Sophia Prunty had a chance to speak to author Loree Lough at a recent writers' meeting. |
Cliffhangers are important, she said, because you
want at the end of each chapter to have the reader ask “And then what happens?”
She gave everyone copies of a blank Plot Timeline. You
can add to it or change it as needed, she said. Using a similar timeline will
help you keep track of important details about your hero and heroine, your theme,
the season, setting and time period of your story. The Plot Timeline is useful
for short stories, scripts and even non-fiction, as well as novels.
The timeline has spaces for chapter information and
scenes within each chapter. Plus, she uses tags or symbols to indicate if a
scene is a happy one, sad, spiritual, love or exciting. This gives you the
opportunity to see if you are including enough of what you planned at a quick
glance. As you are reviewing, you can make sure you did not leave something
important out.
She gave an example of one of her earlier stories
where she had introduced the people who had raised an orphaned girl, but forget
to have them later at the girl’s wedding or explain why they weren’t there. So
she had to rework the ending.
In Scene One, you want to introduce the character,
the season and setting and start the action. You do not want to put everything
into that first chapter.
“Jerk their
chain. Pump it up,” she said. Readers want more than just a good story. You
must have emotion in everything. They want to feel, to understand. Stories are
a form of entertainment.
Think of your reader when you are writing, she said.

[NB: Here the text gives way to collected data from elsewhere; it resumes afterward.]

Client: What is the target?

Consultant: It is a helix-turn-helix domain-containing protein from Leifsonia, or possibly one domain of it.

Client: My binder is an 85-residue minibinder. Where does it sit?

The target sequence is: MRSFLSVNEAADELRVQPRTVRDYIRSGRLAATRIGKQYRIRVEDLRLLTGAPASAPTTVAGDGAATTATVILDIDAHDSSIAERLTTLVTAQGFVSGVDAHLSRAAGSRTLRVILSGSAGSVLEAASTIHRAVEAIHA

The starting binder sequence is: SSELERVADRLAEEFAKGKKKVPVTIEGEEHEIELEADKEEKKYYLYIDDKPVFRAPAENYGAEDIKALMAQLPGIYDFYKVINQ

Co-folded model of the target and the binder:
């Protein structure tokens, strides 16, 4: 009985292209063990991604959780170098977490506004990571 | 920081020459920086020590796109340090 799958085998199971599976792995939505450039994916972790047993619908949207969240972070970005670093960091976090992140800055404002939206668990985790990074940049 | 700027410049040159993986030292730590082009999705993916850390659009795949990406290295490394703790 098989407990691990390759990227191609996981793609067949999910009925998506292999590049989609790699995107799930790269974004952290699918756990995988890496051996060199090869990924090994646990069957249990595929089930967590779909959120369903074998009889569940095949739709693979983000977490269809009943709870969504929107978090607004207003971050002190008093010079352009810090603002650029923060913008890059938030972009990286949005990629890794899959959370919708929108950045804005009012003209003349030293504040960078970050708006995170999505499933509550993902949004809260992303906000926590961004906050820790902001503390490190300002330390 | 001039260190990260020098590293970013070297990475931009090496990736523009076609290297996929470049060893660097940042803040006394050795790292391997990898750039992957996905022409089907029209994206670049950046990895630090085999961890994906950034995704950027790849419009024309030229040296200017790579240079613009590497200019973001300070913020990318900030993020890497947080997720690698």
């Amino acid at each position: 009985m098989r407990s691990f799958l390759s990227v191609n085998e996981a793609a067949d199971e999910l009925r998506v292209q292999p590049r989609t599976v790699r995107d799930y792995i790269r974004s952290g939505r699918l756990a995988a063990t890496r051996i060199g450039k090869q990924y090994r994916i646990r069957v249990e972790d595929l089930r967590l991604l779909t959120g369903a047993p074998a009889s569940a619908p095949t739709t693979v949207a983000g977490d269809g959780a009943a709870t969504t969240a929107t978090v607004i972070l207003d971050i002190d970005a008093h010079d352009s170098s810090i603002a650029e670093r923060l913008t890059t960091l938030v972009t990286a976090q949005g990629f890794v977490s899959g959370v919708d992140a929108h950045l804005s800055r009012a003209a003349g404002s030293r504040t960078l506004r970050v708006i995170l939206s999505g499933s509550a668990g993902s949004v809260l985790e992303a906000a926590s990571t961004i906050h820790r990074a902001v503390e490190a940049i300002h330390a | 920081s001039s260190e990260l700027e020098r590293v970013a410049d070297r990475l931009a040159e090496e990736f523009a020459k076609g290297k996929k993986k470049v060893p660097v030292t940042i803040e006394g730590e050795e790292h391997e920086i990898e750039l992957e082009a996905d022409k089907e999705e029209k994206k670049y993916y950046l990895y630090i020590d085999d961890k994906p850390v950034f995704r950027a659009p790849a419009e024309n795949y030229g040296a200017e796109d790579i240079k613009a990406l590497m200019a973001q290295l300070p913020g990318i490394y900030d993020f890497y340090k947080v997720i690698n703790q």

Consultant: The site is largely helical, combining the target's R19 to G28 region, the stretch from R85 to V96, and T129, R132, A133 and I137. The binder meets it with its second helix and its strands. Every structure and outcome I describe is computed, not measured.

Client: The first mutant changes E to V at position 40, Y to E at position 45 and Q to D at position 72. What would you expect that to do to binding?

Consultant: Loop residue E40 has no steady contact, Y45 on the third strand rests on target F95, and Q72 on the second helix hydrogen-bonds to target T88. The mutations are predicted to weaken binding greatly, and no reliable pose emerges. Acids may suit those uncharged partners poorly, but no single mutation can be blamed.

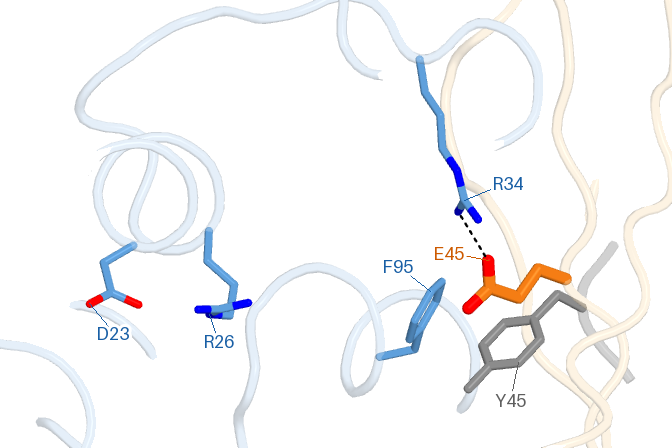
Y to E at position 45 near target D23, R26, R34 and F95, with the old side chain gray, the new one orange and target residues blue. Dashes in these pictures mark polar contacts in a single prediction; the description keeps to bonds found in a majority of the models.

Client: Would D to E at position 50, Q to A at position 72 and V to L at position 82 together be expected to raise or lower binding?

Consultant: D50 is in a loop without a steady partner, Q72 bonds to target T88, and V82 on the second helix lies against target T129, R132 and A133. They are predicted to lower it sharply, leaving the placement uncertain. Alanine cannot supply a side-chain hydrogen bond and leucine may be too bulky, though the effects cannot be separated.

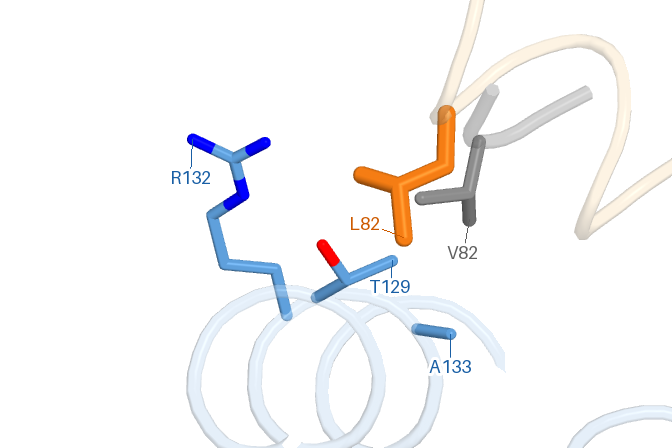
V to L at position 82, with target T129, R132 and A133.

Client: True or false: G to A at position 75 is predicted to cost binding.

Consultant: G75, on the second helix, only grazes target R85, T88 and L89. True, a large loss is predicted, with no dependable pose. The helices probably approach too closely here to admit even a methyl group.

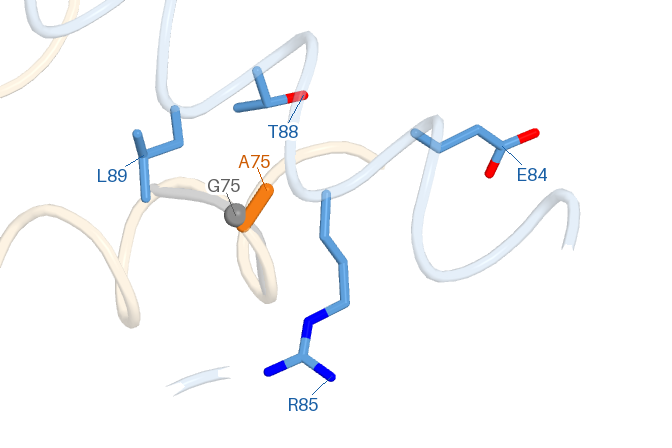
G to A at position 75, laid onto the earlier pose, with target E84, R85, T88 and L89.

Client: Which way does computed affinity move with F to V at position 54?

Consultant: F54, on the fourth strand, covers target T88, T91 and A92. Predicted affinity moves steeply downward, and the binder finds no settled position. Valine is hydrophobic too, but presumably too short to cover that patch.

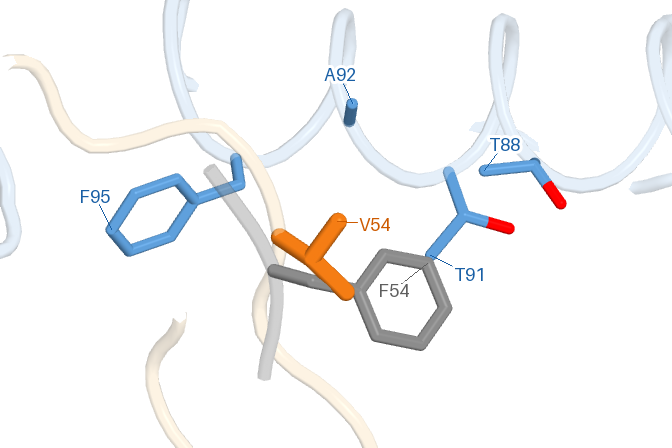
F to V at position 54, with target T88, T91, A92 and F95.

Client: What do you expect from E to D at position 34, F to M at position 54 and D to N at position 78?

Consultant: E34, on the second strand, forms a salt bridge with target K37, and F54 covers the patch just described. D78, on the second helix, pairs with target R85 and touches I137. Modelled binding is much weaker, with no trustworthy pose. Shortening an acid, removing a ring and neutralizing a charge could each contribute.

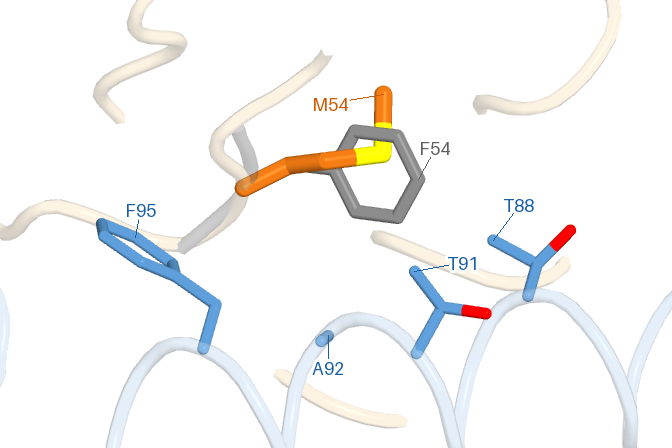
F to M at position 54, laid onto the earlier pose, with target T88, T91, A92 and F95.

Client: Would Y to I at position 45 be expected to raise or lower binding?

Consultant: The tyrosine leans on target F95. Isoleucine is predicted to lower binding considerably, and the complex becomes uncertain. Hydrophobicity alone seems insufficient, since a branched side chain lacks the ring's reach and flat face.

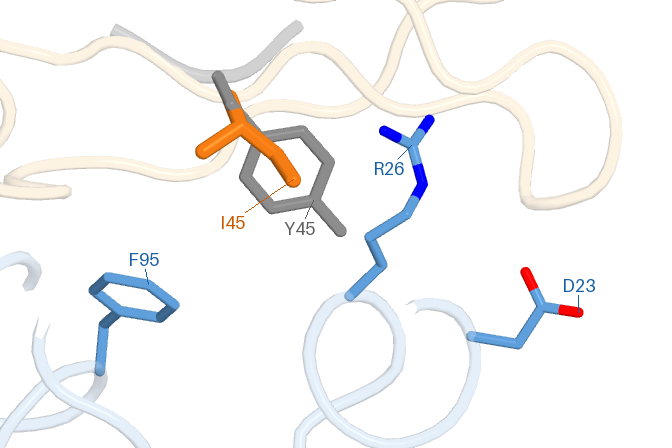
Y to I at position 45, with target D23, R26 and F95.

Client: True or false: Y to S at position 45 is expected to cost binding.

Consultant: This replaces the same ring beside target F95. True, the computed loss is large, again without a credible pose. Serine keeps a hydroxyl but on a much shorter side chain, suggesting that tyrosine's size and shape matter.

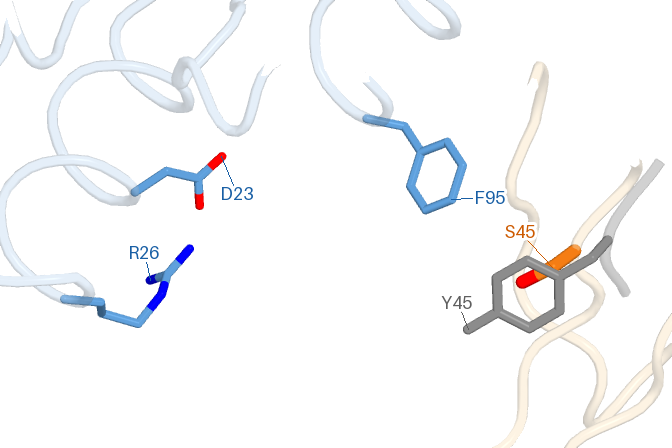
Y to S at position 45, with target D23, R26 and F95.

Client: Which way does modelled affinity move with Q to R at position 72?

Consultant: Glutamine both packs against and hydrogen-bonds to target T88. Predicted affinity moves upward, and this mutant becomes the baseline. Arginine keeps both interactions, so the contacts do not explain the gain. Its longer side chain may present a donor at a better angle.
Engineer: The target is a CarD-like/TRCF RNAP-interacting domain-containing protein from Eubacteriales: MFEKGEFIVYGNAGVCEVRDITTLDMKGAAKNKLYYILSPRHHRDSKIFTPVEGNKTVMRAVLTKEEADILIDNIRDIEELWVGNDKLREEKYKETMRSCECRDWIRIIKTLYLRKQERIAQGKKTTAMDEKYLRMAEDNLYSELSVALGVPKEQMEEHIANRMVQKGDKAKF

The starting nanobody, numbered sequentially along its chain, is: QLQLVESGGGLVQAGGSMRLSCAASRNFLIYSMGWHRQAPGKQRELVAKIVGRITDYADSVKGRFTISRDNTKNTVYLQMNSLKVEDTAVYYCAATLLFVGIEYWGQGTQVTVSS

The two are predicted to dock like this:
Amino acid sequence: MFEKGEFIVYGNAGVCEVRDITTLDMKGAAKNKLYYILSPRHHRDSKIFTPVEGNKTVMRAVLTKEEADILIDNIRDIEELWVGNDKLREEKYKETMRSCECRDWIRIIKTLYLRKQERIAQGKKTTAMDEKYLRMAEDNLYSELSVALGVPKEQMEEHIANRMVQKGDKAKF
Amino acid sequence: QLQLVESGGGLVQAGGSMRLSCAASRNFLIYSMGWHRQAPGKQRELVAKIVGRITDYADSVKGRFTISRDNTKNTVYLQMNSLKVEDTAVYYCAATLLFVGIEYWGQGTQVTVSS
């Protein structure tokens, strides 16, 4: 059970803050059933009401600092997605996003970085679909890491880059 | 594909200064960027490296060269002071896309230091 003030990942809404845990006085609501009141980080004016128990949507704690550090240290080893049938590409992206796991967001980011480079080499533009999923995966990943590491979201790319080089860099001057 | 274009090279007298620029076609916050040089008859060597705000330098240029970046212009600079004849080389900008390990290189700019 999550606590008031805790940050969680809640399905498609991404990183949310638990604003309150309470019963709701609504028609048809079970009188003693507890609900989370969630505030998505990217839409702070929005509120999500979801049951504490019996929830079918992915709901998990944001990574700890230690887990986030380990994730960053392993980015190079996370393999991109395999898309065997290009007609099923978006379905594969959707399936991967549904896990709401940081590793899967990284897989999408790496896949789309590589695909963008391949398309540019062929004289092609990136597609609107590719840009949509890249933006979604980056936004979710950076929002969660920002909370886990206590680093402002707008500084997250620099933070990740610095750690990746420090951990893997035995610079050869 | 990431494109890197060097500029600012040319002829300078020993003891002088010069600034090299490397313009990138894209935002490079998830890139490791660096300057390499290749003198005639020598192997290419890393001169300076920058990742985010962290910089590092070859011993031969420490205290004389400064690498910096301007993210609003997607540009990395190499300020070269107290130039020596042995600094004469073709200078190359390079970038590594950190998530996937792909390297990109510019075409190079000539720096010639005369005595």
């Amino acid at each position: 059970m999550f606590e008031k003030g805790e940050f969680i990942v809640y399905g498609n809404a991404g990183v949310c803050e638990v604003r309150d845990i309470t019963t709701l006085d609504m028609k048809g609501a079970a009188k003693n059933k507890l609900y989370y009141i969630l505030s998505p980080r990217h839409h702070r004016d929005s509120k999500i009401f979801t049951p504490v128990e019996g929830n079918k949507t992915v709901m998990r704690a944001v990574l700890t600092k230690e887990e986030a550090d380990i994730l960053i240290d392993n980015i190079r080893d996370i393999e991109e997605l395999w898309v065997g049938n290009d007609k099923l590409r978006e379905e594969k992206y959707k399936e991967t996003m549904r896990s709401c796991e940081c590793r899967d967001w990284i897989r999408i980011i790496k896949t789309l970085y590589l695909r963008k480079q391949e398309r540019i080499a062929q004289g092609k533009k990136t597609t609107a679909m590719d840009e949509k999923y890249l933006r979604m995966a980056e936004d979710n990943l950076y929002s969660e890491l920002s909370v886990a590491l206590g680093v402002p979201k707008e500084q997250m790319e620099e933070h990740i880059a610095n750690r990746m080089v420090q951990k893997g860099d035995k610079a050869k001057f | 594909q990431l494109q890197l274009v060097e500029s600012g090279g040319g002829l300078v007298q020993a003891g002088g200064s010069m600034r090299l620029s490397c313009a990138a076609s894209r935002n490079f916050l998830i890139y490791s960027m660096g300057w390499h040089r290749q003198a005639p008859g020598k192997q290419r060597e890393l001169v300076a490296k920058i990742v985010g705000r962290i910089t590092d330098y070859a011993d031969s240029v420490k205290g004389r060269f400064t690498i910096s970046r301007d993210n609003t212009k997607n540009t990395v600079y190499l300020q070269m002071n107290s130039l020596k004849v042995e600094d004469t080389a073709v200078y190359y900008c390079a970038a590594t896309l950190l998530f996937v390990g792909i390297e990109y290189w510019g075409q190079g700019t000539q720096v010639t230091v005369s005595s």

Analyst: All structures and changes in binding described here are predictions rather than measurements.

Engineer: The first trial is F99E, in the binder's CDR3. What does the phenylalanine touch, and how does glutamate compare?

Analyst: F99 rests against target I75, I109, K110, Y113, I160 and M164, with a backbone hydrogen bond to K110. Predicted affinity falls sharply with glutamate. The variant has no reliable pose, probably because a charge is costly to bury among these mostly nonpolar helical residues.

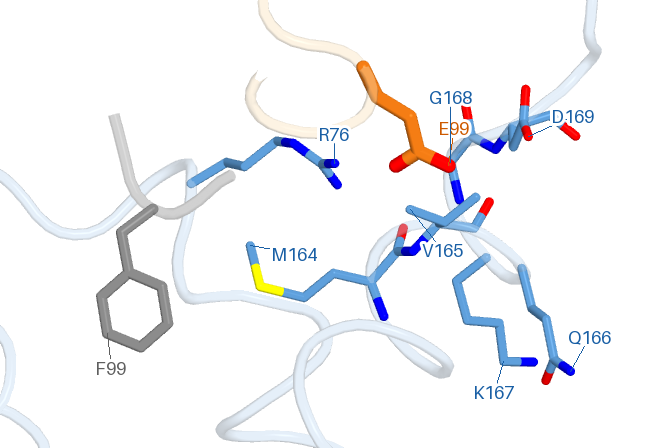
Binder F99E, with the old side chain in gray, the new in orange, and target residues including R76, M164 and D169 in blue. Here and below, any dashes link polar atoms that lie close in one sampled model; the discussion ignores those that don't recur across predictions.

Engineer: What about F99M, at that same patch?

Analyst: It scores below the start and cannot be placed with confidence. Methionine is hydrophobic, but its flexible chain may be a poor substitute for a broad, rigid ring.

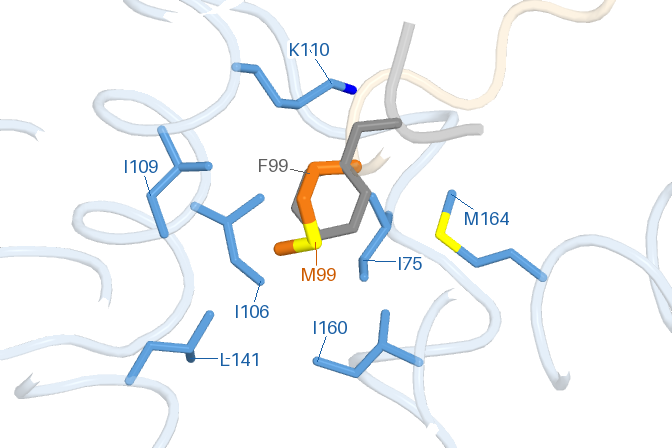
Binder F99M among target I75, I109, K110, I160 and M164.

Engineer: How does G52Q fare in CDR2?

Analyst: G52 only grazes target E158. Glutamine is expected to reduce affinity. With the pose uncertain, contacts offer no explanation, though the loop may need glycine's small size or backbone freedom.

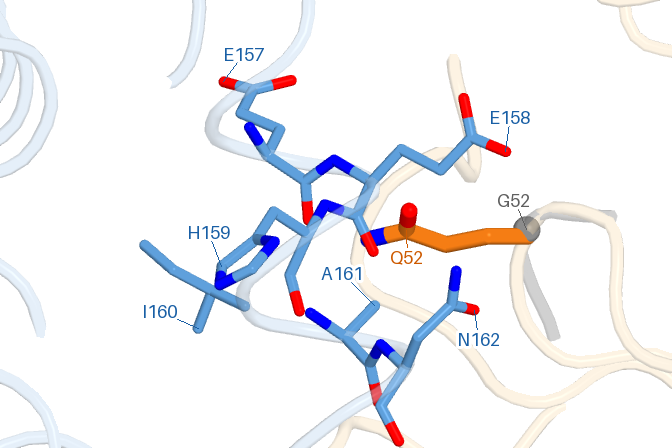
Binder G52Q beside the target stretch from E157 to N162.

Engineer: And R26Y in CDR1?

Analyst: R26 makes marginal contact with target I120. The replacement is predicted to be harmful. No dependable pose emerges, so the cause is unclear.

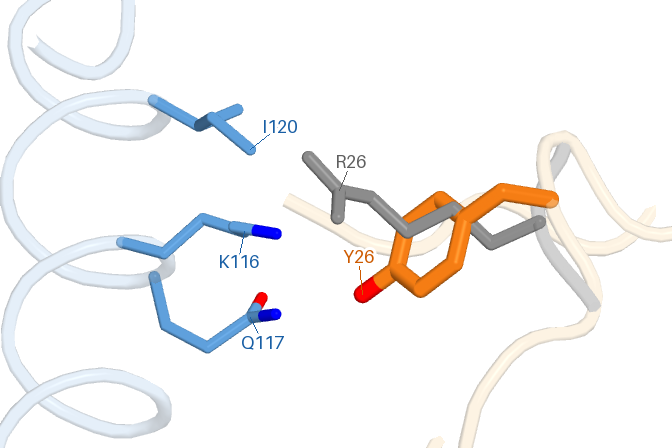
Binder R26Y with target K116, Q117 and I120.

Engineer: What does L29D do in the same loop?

Inform and entertain the reader. In a mystery, there should be sufficient clues
that the mystery could be solved but also red herrings to throw people off the
track.
If you have writer’s block, do some freestyle
writing, Loree suggested. Prompts are good for this. A short period of just
writing quickly will help you get back to your novel or short story. We often
offer a writing prompt for our critique group and it amazing how many different
approaches there are to the same prompt.
Teen Sophia Prunty, who came to the meeting with her
grandmother Betty Houck, was pleased with the presentation. “It was fun and
very informative. She knew what she was talking about,” she said. “She used
examples from her own stories and showed how the process worked for her.”
Sophia is writing a coming-of-age story about teenagers
and discussed some of it with Loree, who asked questions and mentioned how the
story could go in different directions and how she could give information about
her characters by what they did or their reaction to events instead of just
saying it.
“It was
really good. She used the timeline as a skeleton. Filled that in first and then
worked around it.” Sophia said. “She went to the second step in the planning
process.”
Sophia said she is trying the National Novel Writing
Month challenge (Nanowrimo) for the first time, but is behind because of school
and other activities. “But at least I have some of the writing done, more than I
would have if I had not tried to do this. I will continue to write more.”
Joelle Jarvis, who is president of the Carroll
County Chapter Maryland Writers’ Association, is also participating in
Nanowrimo, along with several of the other 17 writers at the meeting. For more
information about this annual writing challenge check out www.nanowrimo.com.